BRIEF =>
Only the lines from the one containing "Binder Lys24, on" through the one containing "Close-up of p.Arg42Gly" should be printed, exactly as they appear below, with both ends included.

Records drawn from a dataset =>
# # #

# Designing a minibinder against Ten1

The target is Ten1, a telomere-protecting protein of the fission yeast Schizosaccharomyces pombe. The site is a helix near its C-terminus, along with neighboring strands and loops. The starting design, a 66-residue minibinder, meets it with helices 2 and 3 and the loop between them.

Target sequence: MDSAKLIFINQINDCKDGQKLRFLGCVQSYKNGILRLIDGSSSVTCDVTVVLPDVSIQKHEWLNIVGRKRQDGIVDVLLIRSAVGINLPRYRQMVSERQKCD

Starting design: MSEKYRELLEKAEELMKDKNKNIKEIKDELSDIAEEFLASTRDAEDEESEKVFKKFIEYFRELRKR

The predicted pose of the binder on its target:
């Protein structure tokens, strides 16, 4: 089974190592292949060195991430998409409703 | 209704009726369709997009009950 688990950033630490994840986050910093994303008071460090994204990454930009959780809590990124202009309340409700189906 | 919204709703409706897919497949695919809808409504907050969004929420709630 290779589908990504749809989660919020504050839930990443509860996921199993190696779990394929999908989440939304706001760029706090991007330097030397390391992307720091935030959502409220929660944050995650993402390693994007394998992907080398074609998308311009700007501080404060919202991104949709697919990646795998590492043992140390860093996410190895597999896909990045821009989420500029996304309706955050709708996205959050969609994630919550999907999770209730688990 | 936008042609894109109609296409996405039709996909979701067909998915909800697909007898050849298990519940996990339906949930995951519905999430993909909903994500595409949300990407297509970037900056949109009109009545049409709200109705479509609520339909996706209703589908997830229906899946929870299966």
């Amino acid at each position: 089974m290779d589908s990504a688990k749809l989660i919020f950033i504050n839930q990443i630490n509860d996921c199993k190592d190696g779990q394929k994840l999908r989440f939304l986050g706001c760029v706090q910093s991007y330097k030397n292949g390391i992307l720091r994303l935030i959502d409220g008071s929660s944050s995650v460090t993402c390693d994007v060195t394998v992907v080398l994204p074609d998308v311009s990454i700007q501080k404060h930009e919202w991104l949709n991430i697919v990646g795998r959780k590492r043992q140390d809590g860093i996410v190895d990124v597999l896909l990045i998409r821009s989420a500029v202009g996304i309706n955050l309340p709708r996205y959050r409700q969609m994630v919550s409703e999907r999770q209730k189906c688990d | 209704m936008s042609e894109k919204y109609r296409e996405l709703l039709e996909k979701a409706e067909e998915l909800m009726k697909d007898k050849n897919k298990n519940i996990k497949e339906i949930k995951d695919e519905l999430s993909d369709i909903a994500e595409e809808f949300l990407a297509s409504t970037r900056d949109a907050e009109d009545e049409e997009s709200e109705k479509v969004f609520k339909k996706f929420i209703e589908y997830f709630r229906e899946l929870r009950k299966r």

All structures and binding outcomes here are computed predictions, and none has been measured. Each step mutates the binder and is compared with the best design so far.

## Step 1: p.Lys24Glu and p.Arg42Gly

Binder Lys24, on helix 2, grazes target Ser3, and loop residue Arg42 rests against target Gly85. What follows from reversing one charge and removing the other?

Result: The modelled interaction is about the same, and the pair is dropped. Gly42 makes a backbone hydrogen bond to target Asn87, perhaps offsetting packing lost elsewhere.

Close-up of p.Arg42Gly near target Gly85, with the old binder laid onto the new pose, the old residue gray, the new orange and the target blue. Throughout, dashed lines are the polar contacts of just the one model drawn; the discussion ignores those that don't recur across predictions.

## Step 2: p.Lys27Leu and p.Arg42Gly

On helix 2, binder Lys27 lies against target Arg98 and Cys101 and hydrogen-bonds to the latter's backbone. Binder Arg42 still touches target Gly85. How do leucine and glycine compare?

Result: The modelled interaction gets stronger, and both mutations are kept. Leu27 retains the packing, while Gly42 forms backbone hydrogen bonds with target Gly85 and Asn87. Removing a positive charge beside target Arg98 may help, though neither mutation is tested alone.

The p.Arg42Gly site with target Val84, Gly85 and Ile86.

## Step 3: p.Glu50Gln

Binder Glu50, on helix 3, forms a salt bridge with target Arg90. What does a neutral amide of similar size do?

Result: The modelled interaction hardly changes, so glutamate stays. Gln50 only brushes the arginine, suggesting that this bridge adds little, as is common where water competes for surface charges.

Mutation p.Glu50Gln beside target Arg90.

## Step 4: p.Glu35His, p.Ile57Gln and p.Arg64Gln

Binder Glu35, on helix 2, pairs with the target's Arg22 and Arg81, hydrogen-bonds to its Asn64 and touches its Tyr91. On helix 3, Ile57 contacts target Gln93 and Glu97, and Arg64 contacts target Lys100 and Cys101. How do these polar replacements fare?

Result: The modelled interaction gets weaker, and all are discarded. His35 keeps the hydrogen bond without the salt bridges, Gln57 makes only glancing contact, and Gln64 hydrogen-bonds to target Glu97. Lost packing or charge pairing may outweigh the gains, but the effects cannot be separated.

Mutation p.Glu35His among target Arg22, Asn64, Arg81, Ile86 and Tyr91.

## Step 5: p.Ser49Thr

# # #

TASK RESPONSE =>
Binder Lys24, on helix 2, grazes target Ser3, and loop residue Arg42 rests against target Gly85. What follows from reversing one charge and removing the other?

Result: The modelled interaction is about the same, and the pair is dropped. Gly42 makes a backbone hydrogen bond to target Asn87, perhaps offsetting packing lost elsewhere.

Close-up of p.Arg42Gly near target Gly85, with the old binder laid onto the new pose, the old residue gray, the new orange and the target blue. Throughout, dashed lines are the polar contacts of just the one model drawn; the discussion ignores those that don't recur across predictions.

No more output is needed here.